Respir Med. 2007 Sep;101(9):1982-7. doi: 10.1016/j.rmed.2007.04.005. Epub 2007 May 25.
TNFalpha is a cytokine that may contribute to the pathophysiology of airway inflammation. Inhalation of TNFalpha produces granulocyte recruitment and airway hyperresponsiveness in man. Anti-TNFalpha treatment may inhibit allergen-induced plasma exudation in guinea-pig airways. Increased nasal mucosal output of TNFalpha has been demonstrated in allergic rhinitis, but the effect of TNFalpha on the human nasal mucosa has not been examined in vivo.
To examine effects of topical TNFalpha on the human nasal mucosa in vivo.
In a dose-finding study, healthy subjects received intranasal TNFalpha (0-7.5 microg). Nasal lavages were carried out before as well as 10 min and 24 h post challenge and alpha(2)-macroglobulin was measured as an index of plasma exudation. In a second study, involving patients with allergic rhinitis examined out of season, a sham-controlled nasal challenge with TNFalpha (10 microg) was performed and followed 24 h later by an allergen challenge. Lavages were performed before the TNFalpha challenge, 24 h thereafter, and 10 min post allergen challenge. alpha(2)-Macroglobulin, eosinophil cationic protein (ECP), myeloperoxidase (MPO), and IL-8 were analyzed as indices of plasma exudation, eosinophil activity, neutrophil activity, and pro-inflammatory cytokine production, respectively.
In the dose-finding study, TNFalpha produced significant increases in alpha(2)-macroglobulin 24h post challenge (p<0.01). In allergic rhinitis, 10 microg of TNFalpha also produced this effect (p<0.01) as well as increases in ECP and IL-8 (p<0.01). MPO was increased 24 h post challenge, but this change did not reach statistical significance. TNFalpha did not produce any acute effects and did not affect the responsiveness to allergen.

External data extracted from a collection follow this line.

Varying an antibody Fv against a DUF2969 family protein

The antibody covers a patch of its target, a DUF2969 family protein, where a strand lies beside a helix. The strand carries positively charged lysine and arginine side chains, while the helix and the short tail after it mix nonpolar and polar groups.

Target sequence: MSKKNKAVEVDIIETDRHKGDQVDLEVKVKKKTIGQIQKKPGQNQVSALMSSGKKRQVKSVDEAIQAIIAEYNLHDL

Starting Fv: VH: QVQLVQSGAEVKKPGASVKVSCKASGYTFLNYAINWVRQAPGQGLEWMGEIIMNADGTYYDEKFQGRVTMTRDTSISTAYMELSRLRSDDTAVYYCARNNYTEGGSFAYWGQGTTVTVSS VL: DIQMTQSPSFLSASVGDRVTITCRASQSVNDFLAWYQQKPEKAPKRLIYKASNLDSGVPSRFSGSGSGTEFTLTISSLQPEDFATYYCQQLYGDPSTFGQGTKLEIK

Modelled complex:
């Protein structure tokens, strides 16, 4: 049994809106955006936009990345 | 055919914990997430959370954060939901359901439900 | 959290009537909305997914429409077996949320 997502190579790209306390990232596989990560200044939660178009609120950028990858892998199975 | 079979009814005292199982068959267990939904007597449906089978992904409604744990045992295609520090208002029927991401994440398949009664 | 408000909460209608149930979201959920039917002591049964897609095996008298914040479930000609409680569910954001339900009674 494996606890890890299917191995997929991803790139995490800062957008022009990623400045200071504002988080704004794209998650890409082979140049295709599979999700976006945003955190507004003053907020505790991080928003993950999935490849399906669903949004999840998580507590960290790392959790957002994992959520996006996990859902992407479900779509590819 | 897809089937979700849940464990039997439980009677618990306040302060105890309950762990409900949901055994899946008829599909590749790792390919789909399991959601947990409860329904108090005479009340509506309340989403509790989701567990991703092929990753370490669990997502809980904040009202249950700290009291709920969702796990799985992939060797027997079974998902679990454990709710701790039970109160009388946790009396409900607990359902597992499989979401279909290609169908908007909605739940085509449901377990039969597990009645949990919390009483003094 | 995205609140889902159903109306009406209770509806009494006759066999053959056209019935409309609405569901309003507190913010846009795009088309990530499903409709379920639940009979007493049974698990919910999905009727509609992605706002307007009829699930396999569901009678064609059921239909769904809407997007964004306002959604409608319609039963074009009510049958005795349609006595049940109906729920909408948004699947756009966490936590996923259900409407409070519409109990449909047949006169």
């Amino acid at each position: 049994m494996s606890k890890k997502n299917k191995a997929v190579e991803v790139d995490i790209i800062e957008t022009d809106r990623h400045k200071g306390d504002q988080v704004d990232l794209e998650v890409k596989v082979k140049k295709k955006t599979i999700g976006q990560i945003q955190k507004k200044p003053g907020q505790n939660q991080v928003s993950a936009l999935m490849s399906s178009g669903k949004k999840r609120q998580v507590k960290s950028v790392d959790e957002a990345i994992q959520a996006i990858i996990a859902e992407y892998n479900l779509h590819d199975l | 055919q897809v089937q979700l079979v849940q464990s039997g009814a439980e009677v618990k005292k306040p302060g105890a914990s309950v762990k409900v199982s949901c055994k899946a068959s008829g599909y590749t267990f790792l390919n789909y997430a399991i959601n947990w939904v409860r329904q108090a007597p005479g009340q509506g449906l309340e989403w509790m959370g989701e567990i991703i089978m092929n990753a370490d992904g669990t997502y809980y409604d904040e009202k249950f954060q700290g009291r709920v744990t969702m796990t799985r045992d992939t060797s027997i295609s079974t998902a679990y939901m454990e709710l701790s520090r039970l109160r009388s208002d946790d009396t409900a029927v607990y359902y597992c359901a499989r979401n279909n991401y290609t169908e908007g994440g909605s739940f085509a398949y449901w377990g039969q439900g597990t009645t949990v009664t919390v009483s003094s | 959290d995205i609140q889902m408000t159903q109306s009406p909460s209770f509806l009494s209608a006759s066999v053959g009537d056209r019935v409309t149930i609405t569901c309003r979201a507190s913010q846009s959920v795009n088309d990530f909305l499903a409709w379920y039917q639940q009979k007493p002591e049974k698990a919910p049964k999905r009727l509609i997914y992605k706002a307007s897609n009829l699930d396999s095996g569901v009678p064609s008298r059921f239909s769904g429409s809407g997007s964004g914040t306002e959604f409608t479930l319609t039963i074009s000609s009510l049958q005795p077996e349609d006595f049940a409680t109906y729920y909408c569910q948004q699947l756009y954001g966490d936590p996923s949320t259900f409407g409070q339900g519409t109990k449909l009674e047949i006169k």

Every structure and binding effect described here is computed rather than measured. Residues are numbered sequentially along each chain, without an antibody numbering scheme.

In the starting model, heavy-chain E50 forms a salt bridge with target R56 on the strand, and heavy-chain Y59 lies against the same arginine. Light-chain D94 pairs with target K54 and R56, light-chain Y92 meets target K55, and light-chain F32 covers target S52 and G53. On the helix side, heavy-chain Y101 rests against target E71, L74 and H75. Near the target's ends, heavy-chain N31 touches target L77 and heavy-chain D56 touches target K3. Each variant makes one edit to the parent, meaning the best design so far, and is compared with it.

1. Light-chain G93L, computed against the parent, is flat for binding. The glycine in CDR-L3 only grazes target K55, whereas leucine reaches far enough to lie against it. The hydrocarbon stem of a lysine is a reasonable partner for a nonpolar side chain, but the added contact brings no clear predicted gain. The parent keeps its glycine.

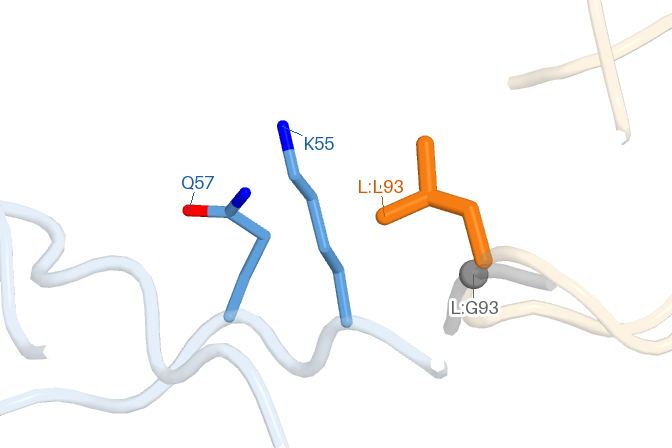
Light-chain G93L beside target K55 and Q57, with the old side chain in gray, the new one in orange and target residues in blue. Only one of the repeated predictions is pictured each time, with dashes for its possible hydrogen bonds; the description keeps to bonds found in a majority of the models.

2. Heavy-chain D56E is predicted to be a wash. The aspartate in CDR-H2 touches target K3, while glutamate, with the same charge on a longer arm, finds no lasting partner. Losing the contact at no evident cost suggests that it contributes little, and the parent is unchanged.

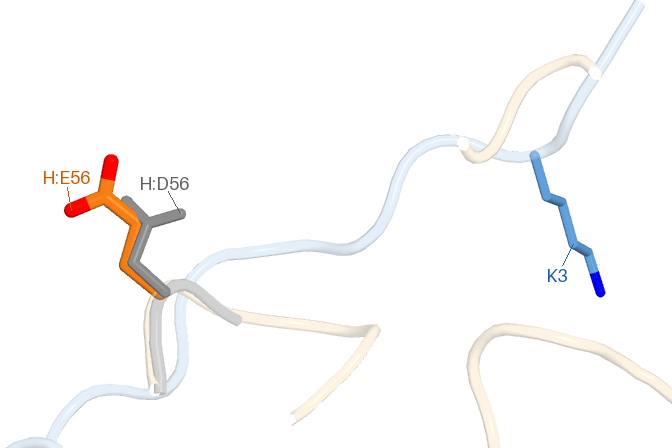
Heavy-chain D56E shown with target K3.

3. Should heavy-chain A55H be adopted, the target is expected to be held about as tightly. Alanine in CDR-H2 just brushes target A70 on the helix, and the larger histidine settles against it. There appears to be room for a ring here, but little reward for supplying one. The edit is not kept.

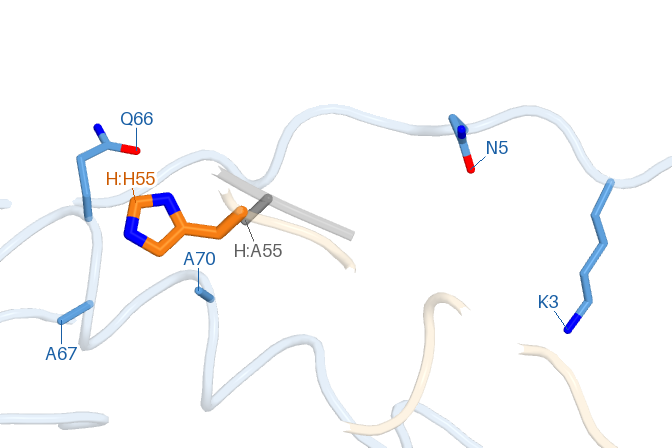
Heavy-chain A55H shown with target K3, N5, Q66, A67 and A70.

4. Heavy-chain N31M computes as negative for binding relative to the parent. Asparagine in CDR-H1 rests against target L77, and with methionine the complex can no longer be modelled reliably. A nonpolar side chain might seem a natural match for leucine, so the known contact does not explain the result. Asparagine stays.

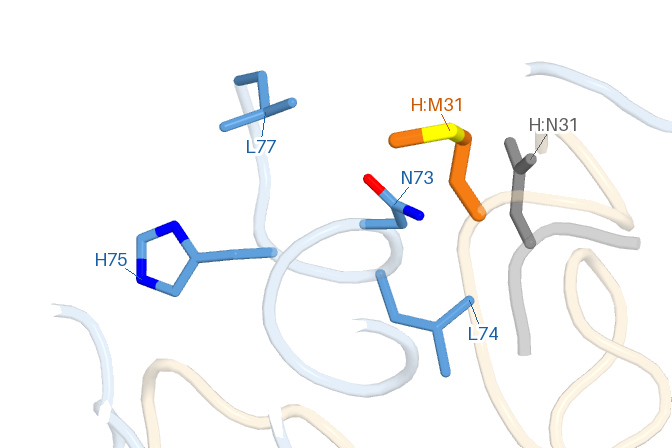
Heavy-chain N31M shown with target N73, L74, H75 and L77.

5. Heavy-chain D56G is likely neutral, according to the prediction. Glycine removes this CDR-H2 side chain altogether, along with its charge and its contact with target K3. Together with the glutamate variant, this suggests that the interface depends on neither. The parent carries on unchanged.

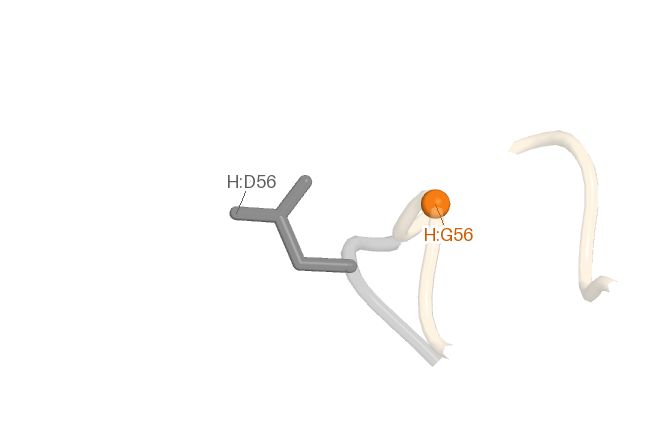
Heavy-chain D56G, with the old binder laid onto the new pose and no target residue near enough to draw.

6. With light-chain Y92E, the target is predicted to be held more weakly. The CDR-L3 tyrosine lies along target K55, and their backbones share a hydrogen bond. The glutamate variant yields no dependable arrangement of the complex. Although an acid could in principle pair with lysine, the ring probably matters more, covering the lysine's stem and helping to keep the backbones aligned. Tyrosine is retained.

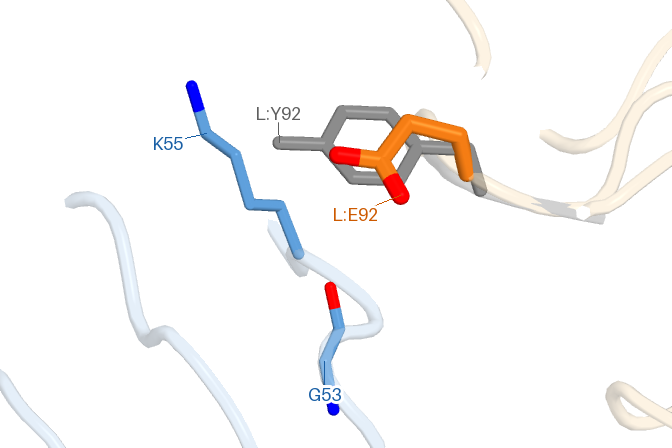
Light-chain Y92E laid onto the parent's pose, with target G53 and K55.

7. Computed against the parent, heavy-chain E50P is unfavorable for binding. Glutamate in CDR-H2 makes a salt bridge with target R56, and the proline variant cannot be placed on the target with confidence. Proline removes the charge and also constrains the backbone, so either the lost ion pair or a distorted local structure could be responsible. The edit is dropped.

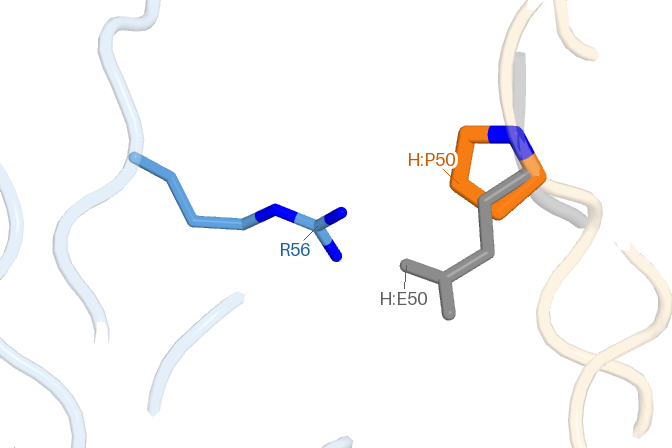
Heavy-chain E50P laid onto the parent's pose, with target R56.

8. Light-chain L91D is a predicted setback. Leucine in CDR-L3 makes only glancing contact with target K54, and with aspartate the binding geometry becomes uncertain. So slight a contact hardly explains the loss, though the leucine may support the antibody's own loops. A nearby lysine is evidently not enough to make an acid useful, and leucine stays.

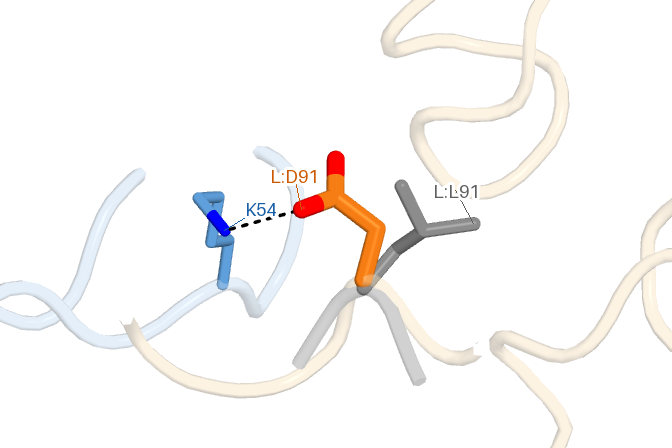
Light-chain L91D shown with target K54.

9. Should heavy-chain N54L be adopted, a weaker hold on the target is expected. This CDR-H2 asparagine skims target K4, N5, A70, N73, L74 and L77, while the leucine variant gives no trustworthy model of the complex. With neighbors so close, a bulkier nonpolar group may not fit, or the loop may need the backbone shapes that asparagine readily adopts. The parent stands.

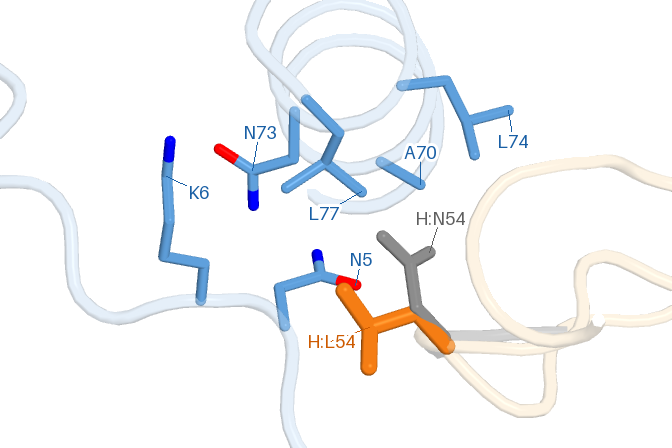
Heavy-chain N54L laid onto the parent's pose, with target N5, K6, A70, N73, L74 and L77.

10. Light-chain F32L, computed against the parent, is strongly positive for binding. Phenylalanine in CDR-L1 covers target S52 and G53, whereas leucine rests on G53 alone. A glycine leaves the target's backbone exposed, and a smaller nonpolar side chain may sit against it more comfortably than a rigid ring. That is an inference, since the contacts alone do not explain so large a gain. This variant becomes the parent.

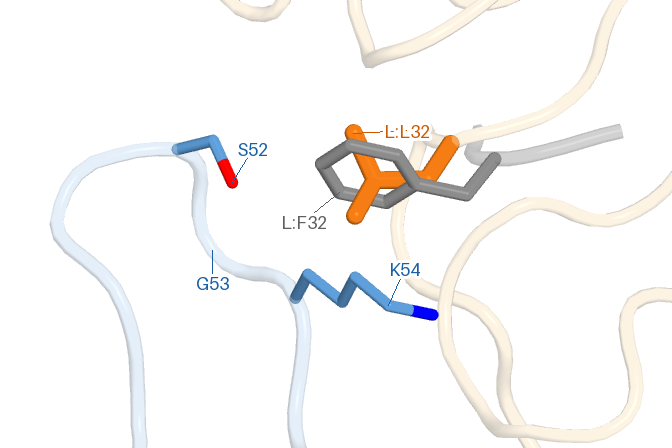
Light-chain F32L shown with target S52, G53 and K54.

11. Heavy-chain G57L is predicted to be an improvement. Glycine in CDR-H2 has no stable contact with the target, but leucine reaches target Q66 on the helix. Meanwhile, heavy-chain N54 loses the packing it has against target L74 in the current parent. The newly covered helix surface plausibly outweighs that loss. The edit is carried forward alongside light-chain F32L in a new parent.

The present study demonstrates that topical TNFalpha produces a human nasal inflammatory response. These data suggest a role of TNFalpha in nasal conditions characterized by mucosal inflammation.
肿瘤坏死因子α(TNFα)是一种细胞因子,可能参与气道炎症的病理生理过程。吸入TNFα可导致人体粒细胞募集和气道高反应性。抗TNFα治疗可能抑制豚鼠气道中变应原诱导的血浆渗出。变应性鼻炎患者鼻黏膜TNFα分泌增加已得到证实,但TNFα对人体鼻黏膜的影响尚未在体内进行研究。
研究局部应用TNFα对人体鼻黏膜的体内作用。
在一项剂量探索研究中,健康受试者接受鼻内注射TNFα(0 - 7.5微克)。在激发前以及激发后10分钟和24小时进行鼻腔灌洗,并检测α2 -巨球蛋白作为血浆渗出的指标。在第二项研究中,纳入非发病季节的变应性鼻炎患者,进行假对照的TNFα(10微克)鼻腔激发,24小时后再进行变应原激发。在TNFα激发前、激发后24小时以及变应原激发后10分钟进行灌洗。分别分析α2 -巨球蛋白、嗜酸性粒细胞阳离子蛋白(ECP)、髓过氧化物酶(MPO)和白细胞介素-8作为血浆渗出、嗜酸性粒细胞活性、中性粒细胞活性和促炎细胞因子产生的指标。
在剂量探索研究中,TNFα在激发后24小时使α2 -巨球蛋白显著增加(p<0.01)。在变应性鼻炎中,10微克的TNFα也产生了这种效应(p<0.01),同时ECP和白细胞介素-8增加(p<0.01)。MPO在激发后24小时增加,但这种变化未达到统计学意义。TNFα未产生任何急性效应,也不影响对变应原的反应性。
本研究表明局部应用TNFα可引起人体鼻黏膜炎症反应。这些数据提示TNFα在以黏膜炎症为特征的鼻部疾病中起作用。